[GSoC][Improve parallelism-aware analyses and optimizations]


This is one of the problems proposed by Johannes Doerfert for the next GSoC under the project "Improve parallelism-aware analyses and optimizations". I post it here since GitHub removed it from the issues list. It would be nice if you correct it Johannes, just in case of something wrong:

When we have memory transfers from the host to a device, or any long running (I/O) method that can be split in a begin and wait part, we can try to hide the latency. (For now this is focused on memory transfers in OpenMP target offloading but the scheme should apply to CUDA and other languages as well.)

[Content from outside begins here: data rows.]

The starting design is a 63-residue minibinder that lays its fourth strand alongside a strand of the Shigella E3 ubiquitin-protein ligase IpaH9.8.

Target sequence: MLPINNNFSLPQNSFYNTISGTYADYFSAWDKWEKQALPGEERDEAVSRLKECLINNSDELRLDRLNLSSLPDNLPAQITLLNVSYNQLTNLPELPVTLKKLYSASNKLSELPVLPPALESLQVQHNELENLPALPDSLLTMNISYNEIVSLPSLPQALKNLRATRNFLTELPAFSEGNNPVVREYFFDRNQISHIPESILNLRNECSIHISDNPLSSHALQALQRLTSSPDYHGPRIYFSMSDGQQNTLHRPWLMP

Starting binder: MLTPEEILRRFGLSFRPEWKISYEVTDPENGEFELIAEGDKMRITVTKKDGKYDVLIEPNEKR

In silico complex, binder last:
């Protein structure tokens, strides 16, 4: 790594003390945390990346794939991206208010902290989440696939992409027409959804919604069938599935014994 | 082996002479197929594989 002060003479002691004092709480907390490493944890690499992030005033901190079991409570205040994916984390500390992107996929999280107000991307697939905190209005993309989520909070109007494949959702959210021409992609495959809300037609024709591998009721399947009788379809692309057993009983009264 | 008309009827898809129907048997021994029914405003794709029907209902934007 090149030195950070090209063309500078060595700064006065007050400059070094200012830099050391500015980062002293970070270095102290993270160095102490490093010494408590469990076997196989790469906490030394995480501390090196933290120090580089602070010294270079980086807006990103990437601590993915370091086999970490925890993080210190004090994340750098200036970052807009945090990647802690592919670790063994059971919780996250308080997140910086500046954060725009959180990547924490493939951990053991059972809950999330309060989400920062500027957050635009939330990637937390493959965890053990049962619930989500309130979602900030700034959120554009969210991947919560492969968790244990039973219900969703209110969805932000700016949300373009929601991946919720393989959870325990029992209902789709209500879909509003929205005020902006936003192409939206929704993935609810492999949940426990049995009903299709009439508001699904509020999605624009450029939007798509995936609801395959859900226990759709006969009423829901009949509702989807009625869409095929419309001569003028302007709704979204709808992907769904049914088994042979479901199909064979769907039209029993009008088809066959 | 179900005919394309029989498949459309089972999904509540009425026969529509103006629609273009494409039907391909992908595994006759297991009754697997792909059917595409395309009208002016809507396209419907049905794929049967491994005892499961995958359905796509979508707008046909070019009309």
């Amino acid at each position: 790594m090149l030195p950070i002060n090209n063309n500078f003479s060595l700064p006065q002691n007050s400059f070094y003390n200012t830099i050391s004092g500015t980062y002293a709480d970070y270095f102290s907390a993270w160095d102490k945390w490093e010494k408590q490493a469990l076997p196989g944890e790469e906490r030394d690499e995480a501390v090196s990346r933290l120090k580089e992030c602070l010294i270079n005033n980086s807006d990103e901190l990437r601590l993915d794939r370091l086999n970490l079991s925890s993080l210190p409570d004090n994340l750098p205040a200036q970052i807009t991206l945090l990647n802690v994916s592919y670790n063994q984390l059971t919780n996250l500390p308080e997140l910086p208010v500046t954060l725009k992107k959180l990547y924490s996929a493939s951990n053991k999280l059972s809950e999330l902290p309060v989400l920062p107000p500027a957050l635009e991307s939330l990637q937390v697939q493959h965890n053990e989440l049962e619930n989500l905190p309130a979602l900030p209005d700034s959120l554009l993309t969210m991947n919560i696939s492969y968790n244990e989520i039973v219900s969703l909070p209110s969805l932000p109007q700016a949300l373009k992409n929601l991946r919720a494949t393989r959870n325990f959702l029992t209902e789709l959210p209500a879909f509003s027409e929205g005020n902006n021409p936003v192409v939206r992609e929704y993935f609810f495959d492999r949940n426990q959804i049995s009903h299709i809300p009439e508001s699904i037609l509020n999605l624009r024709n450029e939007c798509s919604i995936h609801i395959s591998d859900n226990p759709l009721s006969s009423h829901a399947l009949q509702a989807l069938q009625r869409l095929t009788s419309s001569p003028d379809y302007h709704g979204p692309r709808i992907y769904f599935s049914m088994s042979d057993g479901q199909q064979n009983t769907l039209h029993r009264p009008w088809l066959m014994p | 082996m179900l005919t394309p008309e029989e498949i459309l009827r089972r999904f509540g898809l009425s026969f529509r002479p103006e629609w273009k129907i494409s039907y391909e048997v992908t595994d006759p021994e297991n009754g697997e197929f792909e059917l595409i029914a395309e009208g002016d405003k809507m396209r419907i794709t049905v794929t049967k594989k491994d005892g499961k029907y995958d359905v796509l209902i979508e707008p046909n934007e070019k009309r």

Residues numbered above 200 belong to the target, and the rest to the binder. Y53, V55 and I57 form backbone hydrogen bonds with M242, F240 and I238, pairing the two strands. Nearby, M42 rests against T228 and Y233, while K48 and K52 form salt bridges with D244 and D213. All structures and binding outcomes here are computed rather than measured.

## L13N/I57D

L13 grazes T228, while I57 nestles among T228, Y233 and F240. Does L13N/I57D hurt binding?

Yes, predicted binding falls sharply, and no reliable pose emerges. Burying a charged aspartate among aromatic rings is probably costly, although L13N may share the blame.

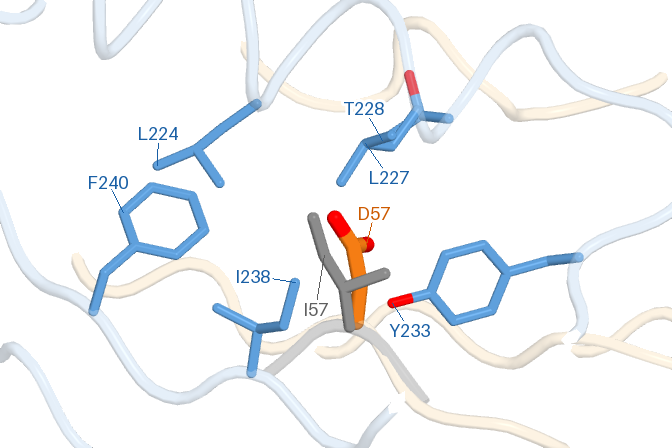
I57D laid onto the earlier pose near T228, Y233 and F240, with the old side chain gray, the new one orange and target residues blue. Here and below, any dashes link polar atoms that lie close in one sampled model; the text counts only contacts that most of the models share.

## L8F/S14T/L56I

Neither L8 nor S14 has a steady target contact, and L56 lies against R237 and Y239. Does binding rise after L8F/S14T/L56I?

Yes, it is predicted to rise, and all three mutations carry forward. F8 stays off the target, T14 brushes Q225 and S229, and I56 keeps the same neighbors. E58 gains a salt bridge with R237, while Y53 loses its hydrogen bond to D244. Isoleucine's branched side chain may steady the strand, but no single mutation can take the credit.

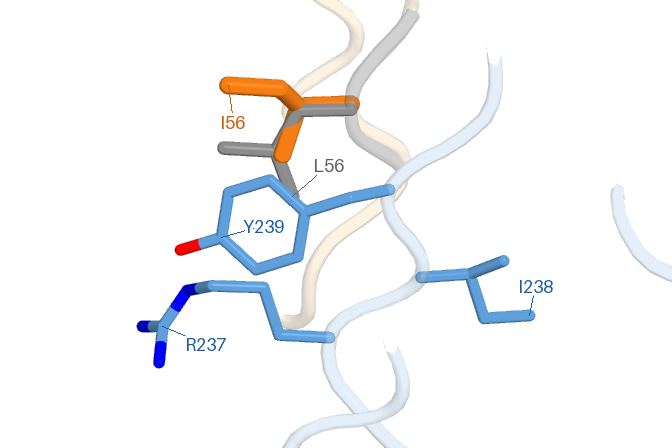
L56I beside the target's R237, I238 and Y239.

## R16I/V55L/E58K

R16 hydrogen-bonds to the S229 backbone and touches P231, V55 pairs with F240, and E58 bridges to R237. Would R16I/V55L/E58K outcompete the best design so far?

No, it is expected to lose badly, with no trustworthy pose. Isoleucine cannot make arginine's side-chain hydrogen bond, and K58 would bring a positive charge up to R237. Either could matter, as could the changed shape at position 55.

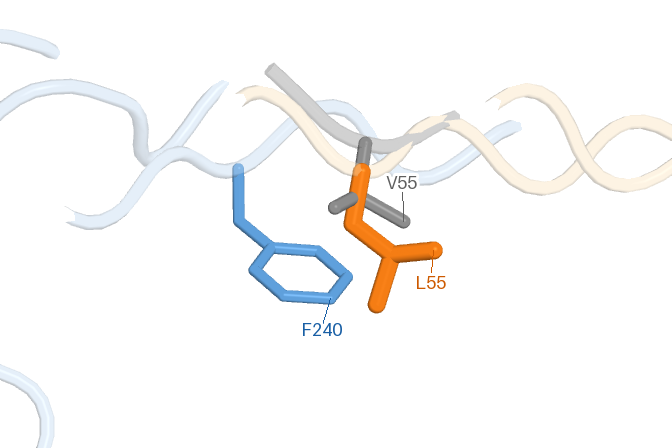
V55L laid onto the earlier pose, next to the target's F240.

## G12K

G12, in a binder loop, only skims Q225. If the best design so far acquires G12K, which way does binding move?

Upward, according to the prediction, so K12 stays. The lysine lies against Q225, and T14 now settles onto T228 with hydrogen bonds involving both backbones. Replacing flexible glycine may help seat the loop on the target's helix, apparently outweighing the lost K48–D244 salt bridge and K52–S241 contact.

Given a blocking cross device memory transfer such as blocking_memcpy_host2device(Dst, Src, N), we want to first split it in two parts, the "issue" and the "wait", something like:
handle = async_issue_memcpy_host2device(Dst, Src, N); wait(handle, Dst, Src, N). Then, we want to move the two calls apart, thus causing the issue to be executed earlier and the wait later. There is a chance that the code we can legally move in-between is now executed while the memcpy is performed, effectively reducing the latency. Note that this also works if we start with a async version.

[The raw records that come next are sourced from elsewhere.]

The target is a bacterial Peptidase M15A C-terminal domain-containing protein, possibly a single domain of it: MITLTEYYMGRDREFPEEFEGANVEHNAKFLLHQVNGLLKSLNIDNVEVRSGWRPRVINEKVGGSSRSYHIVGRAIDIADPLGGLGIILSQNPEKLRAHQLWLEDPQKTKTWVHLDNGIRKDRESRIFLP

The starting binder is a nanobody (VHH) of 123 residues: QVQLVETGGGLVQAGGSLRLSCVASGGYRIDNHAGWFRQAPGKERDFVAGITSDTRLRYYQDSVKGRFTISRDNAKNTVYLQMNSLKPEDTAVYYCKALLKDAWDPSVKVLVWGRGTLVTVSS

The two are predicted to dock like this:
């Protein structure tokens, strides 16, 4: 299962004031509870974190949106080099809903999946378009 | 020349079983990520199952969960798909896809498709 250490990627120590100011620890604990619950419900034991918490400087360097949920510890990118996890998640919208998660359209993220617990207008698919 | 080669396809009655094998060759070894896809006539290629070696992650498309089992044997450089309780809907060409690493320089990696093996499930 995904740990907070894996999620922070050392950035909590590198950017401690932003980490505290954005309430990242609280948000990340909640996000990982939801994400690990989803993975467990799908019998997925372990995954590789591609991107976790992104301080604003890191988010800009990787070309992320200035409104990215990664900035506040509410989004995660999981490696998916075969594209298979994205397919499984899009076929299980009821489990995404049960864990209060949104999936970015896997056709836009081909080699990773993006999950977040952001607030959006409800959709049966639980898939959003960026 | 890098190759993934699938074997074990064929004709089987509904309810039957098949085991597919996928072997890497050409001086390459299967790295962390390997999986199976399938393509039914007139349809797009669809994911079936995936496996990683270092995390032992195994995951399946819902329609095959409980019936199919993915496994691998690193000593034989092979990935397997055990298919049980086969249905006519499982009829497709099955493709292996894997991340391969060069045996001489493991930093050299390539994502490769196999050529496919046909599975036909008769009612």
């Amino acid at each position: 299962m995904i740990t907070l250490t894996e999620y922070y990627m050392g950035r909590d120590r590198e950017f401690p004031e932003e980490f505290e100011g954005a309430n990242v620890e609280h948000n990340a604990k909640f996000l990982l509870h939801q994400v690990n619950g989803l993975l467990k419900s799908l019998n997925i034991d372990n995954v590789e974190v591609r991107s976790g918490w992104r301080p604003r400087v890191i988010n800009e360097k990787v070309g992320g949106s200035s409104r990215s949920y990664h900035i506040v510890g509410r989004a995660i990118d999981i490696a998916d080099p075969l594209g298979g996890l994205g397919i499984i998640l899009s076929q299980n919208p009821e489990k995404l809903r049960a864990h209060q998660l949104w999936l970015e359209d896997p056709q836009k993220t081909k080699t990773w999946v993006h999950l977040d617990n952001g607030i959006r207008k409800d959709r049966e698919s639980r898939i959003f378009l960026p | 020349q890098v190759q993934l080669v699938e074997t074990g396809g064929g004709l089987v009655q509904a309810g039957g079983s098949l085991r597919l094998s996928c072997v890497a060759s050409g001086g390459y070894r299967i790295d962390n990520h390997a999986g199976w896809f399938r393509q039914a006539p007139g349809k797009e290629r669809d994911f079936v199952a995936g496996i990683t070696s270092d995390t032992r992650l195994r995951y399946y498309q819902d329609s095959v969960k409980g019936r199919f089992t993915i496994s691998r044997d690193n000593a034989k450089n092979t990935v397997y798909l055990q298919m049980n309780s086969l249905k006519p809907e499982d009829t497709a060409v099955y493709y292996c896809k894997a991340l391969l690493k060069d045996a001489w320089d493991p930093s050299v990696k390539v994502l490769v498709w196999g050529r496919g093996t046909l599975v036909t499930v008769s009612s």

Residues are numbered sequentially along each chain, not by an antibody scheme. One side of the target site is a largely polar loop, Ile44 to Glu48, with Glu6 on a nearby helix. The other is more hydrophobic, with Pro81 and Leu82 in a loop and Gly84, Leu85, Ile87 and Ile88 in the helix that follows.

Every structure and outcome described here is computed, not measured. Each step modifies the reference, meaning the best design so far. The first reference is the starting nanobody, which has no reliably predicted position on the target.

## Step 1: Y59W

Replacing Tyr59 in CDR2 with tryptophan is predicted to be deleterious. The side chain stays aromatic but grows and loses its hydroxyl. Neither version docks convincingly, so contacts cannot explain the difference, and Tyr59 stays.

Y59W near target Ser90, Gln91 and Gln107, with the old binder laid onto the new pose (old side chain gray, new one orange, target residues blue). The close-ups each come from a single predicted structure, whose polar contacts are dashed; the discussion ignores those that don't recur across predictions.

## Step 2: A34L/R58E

* Determine if we need new API functions (in the OpenMP runtime) to represent the two parts of a blocking memory transfer afte we split it. (Note that the async versions might sufficient or can be extended.) Perform the required action.

* Recognize calls to the APIs that we want to support in the OpenMPOpt pass and identify the memory regions involved.

* Implement an optimization that, given a (set of) instructions and a set of memory ranges, moves the instruction(s) earlier or respectively later in the execution path.

* Try to generalize the optimization and apply it to other use cases, e.g. earlier task issuing.